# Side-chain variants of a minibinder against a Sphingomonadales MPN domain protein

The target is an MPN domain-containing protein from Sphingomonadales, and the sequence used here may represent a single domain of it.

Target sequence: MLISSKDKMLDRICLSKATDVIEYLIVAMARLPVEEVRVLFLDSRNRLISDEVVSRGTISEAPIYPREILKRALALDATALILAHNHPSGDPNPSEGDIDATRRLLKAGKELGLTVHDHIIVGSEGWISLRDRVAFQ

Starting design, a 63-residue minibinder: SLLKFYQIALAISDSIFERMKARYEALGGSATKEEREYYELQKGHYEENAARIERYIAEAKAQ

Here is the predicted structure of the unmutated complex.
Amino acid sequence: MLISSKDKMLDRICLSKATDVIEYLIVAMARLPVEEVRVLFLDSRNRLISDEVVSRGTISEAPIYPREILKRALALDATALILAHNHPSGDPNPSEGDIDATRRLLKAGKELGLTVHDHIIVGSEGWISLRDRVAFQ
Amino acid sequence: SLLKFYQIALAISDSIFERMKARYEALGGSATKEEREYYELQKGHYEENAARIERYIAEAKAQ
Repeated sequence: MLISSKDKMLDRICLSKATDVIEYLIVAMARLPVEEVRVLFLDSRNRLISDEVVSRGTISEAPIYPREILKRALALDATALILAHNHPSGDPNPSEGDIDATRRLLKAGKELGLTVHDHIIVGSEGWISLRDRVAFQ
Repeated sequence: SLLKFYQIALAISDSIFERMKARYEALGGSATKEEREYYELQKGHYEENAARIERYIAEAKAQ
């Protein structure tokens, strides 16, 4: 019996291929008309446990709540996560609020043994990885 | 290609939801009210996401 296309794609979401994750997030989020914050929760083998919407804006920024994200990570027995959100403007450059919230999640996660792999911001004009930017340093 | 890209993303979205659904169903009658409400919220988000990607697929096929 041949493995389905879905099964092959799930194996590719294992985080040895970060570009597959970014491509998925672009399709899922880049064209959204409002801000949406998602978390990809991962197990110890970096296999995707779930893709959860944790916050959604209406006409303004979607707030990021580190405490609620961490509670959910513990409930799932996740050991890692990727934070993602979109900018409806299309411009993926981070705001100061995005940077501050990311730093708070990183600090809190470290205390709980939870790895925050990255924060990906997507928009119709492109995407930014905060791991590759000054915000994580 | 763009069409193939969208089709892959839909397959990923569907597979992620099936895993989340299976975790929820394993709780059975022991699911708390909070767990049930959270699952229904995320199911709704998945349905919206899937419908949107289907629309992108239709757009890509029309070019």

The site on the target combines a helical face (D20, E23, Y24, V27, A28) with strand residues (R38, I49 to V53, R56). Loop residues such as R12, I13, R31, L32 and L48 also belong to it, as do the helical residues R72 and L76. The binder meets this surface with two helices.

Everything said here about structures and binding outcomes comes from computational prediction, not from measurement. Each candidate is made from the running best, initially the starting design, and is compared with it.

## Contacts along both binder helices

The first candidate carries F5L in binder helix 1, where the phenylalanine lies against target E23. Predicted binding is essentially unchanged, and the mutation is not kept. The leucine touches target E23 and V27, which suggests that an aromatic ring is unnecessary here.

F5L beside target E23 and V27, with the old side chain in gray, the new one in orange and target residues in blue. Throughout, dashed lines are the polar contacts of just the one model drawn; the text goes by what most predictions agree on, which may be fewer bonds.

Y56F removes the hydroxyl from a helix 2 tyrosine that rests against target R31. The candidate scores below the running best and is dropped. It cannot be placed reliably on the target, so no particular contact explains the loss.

### YOUR INSTRUCTIONS
For each line of the entries that contains the word "Amino", make a copy.

### REPLY
Amino acid sequence: MLISSKDKMLDRICLSKATDVIEYLIVAMARLPVEEVRVLFLDSRNRLISDEVVSRGTISEAPIYPREILKRALALDATALILAHNHPSGDPNPSEGDIDATRRLLKAGKELGLTVHDHIIVGSEGWISLRDRVAFQ
Amino acid sequence: SLLKFYQIALAISDSIFERMKARYEALGGSATKEEREYYELQKGHYEENAARIERYIAEAKAQ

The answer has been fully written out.